# Aim of the task
Below is a block of records; return all of them exactly, but without the images.

*** Information supplied ***

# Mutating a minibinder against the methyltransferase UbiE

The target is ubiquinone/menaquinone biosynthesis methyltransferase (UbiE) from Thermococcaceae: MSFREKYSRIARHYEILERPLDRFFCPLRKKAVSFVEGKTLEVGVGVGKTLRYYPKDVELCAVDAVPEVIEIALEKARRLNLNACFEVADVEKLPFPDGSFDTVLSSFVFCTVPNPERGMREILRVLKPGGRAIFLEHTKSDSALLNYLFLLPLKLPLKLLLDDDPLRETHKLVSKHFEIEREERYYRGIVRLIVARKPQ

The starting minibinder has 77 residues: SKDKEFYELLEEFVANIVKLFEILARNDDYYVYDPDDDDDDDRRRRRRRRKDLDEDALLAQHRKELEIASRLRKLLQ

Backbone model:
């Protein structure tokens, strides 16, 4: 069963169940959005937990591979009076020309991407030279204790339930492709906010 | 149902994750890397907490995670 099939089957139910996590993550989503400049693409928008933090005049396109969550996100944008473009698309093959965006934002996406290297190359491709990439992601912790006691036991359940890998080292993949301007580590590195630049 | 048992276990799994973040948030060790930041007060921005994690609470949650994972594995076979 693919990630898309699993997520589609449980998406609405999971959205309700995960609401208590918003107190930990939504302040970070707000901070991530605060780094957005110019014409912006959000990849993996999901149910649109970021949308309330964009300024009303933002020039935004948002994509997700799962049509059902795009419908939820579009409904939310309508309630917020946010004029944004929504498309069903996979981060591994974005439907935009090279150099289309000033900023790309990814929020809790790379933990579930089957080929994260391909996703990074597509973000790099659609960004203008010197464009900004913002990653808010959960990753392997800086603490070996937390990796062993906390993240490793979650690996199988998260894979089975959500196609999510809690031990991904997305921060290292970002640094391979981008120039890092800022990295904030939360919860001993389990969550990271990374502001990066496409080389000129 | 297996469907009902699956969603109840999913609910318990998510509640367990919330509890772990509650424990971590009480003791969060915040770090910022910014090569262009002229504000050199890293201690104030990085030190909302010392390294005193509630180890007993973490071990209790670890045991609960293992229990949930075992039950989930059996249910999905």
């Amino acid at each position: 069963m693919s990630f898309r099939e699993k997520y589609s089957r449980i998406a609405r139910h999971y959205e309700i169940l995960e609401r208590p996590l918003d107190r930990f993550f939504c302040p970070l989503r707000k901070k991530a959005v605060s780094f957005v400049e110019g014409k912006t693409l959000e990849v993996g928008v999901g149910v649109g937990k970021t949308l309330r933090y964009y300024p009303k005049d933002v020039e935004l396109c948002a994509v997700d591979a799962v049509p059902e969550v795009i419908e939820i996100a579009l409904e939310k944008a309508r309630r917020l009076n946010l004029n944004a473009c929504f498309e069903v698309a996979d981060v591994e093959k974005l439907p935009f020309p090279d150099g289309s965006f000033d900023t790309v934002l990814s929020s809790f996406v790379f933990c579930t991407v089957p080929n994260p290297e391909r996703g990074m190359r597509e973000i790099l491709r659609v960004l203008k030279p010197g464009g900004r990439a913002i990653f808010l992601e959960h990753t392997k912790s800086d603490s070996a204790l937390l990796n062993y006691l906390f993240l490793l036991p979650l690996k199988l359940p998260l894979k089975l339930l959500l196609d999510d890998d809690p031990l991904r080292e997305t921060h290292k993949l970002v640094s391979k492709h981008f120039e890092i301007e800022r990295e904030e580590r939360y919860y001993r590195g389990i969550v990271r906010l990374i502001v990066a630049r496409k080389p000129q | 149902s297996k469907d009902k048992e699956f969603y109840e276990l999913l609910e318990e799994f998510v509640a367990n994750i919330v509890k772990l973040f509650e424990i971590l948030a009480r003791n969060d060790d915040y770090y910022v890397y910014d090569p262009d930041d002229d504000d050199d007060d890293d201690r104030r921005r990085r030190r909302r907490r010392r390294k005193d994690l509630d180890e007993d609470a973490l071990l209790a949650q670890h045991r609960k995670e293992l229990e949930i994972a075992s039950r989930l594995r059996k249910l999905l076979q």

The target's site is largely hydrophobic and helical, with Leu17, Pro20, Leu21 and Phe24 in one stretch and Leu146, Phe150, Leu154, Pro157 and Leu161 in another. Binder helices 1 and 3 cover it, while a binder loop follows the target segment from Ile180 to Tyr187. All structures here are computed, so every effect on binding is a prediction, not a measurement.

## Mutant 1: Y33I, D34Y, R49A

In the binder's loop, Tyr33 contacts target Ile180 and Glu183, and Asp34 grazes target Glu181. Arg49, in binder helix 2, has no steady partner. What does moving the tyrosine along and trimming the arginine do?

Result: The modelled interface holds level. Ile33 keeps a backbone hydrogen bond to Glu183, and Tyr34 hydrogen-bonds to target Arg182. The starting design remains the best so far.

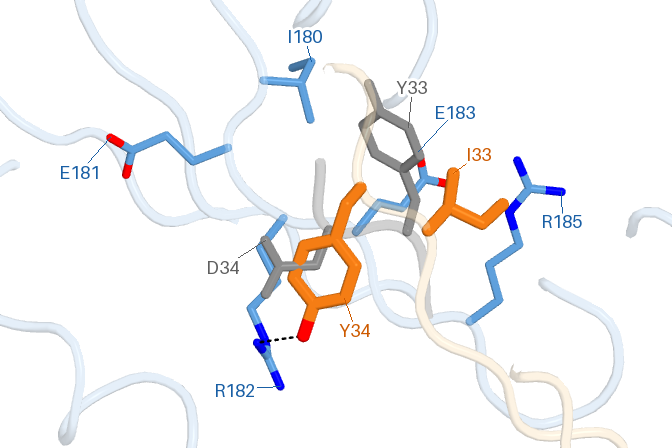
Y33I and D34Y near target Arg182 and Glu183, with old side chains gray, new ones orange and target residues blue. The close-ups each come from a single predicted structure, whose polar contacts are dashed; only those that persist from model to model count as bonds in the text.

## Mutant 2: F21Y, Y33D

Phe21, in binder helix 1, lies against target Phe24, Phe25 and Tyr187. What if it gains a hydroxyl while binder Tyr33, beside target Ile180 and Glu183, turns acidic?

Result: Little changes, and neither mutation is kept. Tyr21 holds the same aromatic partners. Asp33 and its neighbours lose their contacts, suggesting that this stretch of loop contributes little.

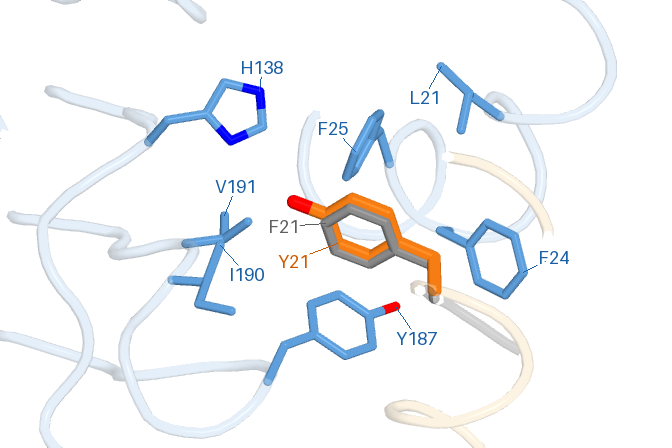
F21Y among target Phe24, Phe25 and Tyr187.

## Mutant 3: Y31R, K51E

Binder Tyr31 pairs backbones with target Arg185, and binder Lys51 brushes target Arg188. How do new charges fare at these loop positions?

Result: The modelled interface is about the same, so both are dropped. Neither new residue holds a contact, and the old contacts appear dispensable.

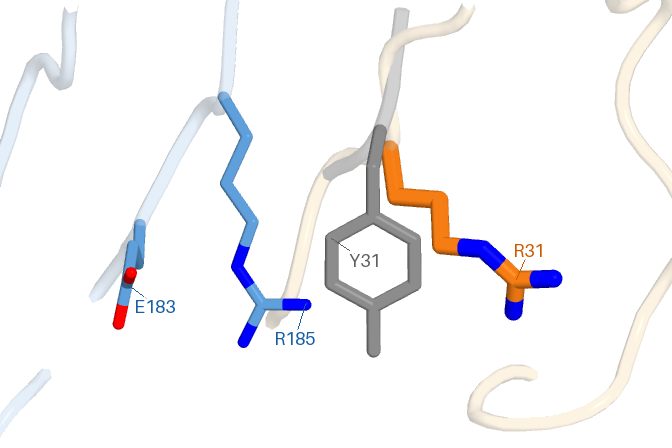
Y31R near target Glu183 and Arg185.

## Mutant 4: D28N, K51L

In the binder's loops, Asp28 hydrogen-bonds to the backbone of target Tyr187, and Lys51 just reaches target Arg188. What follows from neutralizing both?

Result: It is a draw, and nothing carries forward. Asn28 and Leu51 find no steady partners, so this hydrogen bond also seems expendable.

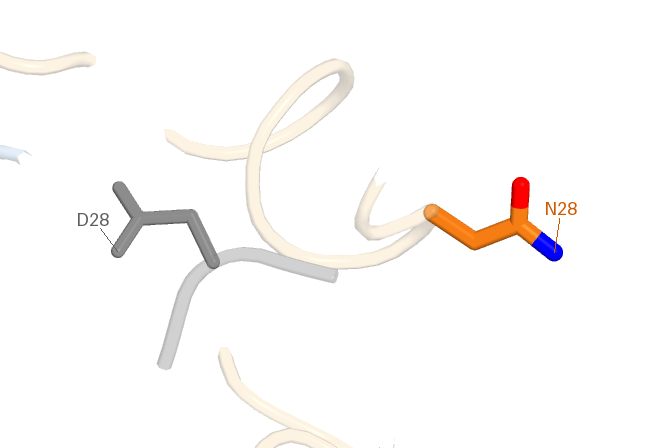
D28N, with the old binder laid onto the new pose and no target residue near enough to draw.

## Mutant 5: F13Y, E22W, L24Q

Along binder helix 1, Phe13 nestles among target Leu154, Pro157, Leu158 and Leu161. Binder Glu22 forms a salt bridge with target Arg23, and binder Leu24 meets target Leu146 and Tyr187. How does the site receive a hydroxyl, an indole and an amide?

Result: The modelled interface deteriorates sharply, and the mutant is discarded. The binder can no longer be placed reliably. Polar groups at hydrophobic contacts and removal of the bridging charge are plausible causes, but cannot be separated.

*** End of Information supplied ***

# Solution below
# Mutating a minibinder against the methyltransferase UbiE

The target is ubiquinone/menaquinone biosynthesis methyltransferase (UbiE) from Thermococcaceae: MSFREKYSRIARHYEILERPLDRFFCPLRKKAVSFVEGKTLEVGVGVGKTLRYYPKDVELCAVDAVPEVIEIALEKARRLNLNACFEVADVEKLPFPDGSFDTVLSSFVFCTVPNPERGMREILRVLKPGGRAIFLEHTKSDSALLNYLFLLPLKLPLKLLLDDDPLRETHKLVSKHFEIEREERYYRGIVRLIVARKPQ

The starting minibinder has 77 residues: SKDKEFYELLEEFVANIVKLFEILARNDDYYVYDPDDDDDDDRRRRRRRRKDLDEDALLAQHRKELEIASRLRKLLQ

Backbone model:
């Protein structure tokens, strides 16, 4: 069963169940959005937990591979009076020309991407030279204790339930492709906010 | 149902994750890397907490995670 099939089957139910996590993550989503400049693409928008933090005049396109969550996100944008473009698309093959965006934002996406290297190359491709990439992601912790006691036991359940890998080292993949301007580590590195630049 | 048992276990799994973040948030060790930041007060921005994690609470949650994972594995076979 693919990630898309699993997520589609449980998406609405999971959205309700995960609401208590918003107190930990939504302040970070707000901070991530605060780094957005110019014409912006959000990849993996999901149910649109970021949308309330964009300024009303933002020039935004948002994509997700799962049509059902795009419908939820579009409904939310309508309630917020946010004029944004929504498309069903996979981060591994974005439907935009090279150099289309000033900023790309990814929020809790790379933990579930089957080929994260391909996703990074597509973000790099659609960004203008010197464009900004913002990653808010959960990753392997800086603490070996937390990796062993906390993240490793979650690996199988998260894979089975959500196609999510809690031990991904997305921060290292970002640094391979981008120039890092800022990295904030939360919860001993389990969550990271990374502001990066496409080389000129 | 297996469907009902699956969603109840999913609910318990998510509640367990919330509890772990509650424990971590009480003791969060915040770090910022910014090569262009002229504000050199890293201690104030990085030190909302010392390294005193509630180890007993973490071990209790670890045991609960293992229990949930075992039950989930059996249910999905």
């Amino acid at each position: 069963m693919s990630f898309r099939e699993k997520y589609s089957r449980i998406a609405r139910h999971y959205e309700i169940l995960e609401r208590p996590l918003d107190r930990f993550f939504c302040p970070l989503r707000k901070k991530a959005v605060s780094f957005v400049e110019g014409k912006t693409l959000e990849v993996g928008v999901g149910v649109g937990k970021t949308l309330r933090y964009y300024p009303k005049d933002v020039e935004l396109c948002a994509v997700d591979a799962v049509p059902e969550v795009i419908e939820i996100a579009l409904e939310k944008a309508r309630r917020l009076n946010l004029n944004a473009c929504f498309e069903v698309a996979d981060v591994e093959k974005l439907p935009f020309p090279d150099g289309s965006f000033d900023t790309v934002l990814s929020s809790f996406v790379f933990c579930t991407v089957p080929n994260p290297e391909r996703g990074m190359r597509e973000i790099l491709r659609v960004l203008k030279p010197g464009g900004r990439a913002i990653f808010l992601e959960h990753t392997k912790s800086d603490s070996a204790l937390l990796n062993y006691l906390f993240l490793l036991p979650l690996k199988l359940p998260l894979k089975l339930l959500l196609d999510d890998d809690p031990l991904r080292e997305t921060h290292k993949l970002v640094s391979k492709h981008f120039e890092i301007e800022r990295e904030e580590r939360y919860y001993r590195g389990i969550v990271r906010l990374i502001v990066a630049r496409k080389p000129q | 149902s297996k469907d009902k048992e699956f969603y109840e276990l999913l609910e318990e799994f998510v509640a367990n994750i919330v509890k772990l973040f509650e424990i971590l948030a009480r003791n969060d060790d915040y770090y910022v890397y910014d090569p262009d930041d002229d504000d050199d007060d890293d201690r104030r921005r990085r030190r909302r907490r010392r390294k005193d994690l509630d180890e007993d609470a973490l071990l209790a949650q670890h045991r609960k995670e293992l229990e949930i994972a075992s039950r989930l594995r059996k249910l999905l076979q």

The target's site is largely hydrophobic and helical, with Leu17, Pro20, Leu21 and Phe24 in one stretch and Leu146, Phe150, Leu154, Pro157 and Leu161 in another. Binder helices 1 and 3 cover it, while a binder loop follows the target segment from Ile180 to Tyr187. All structures here are computed, so every effect on binding is a prediction, not a measurement.

## Mutant 1: Y33I, D34Y, R49A

In the binder's loop, Tyr33 contacts target Ile180 and Glu183, and Asp34 grazes target Glu181. Arg49, in binder helix 2, has no steady partner. What does moving the tyrosine along and trimming the arginine do?

Result: The modelled interface holds level. Ile33 keeps a backbone hydrogen bond to Glu183, and Tyr34 hydrogen-bonds to target Arg182. The starting design remains the best so far.

Y33I and D34Y near target Arg182 and Glu183, with old side chains gray, new ones orange and target residues blue. The close-ups each come from a single predicted structure, whose polar contacts are dashed; only those that persist from model to model count as bonds in the text.

## Mutant 2: F21Y, Y33D

Phe21, in binder helix 1, lies against target Phe24, Phe25 and Tyr187. What if it gains a hydroxyl while binder Tyr33, beside target Ile180 and Glu183, turns acidic?

Result: Little changes, and neither mutation is kept. Tyr21 holds the same aromatic partners. Asp33 and its neighbours lose their contacts, suggesting that this stretch of loop contributes little.

F21Y among target Phe24, Phe25 and Tyr187.

## Mutant 3: Y31R, K51E

Binder Tyr31 pairs backbones with target Arg185, and binder Lys51 brushes target Arg188. How do new charges fare at these loop positions?

Result: The modelled interface is about the same, so both are dropped. Neither new residue holds a contact, and the old contacts appear dispensable.

Y31R near target Glu183 and Arg185.

## Mutant 4: D28N, K51L

In the binder's loops, Asp28 hydrogen-bonds to the backbone of target Tyr187, and Lys51 just reaches target Arg188. What follows from neutralizing both?

Result: It is a draw, and nothing carries forward. Asn28 and Leu51 find no steady partners, so this hydrogen bond also seems expendable.

D28N, with the old binder laid onto the new pose and no target residue near enough to draw.

## Mutant 5: F13Y, E22W, L24Q

Along binder helix 1, Phe13 nestles among target Leu154, Pro157, Leu158 and Leu161. Binder Glu22 forms a salt bridge with target Arg23, and binder Leu24 meets target Leu146 and Tyr187. How does the site receive a hydroxyl, an indole and an amide?

Result: The modelled interface deteriorates sharply, and the mutant is discarded. The binder can no longer be placed reliably. Polar groups at hydrophobic contacts and removal of the bridging charge are plausible causes, but cannot be separated.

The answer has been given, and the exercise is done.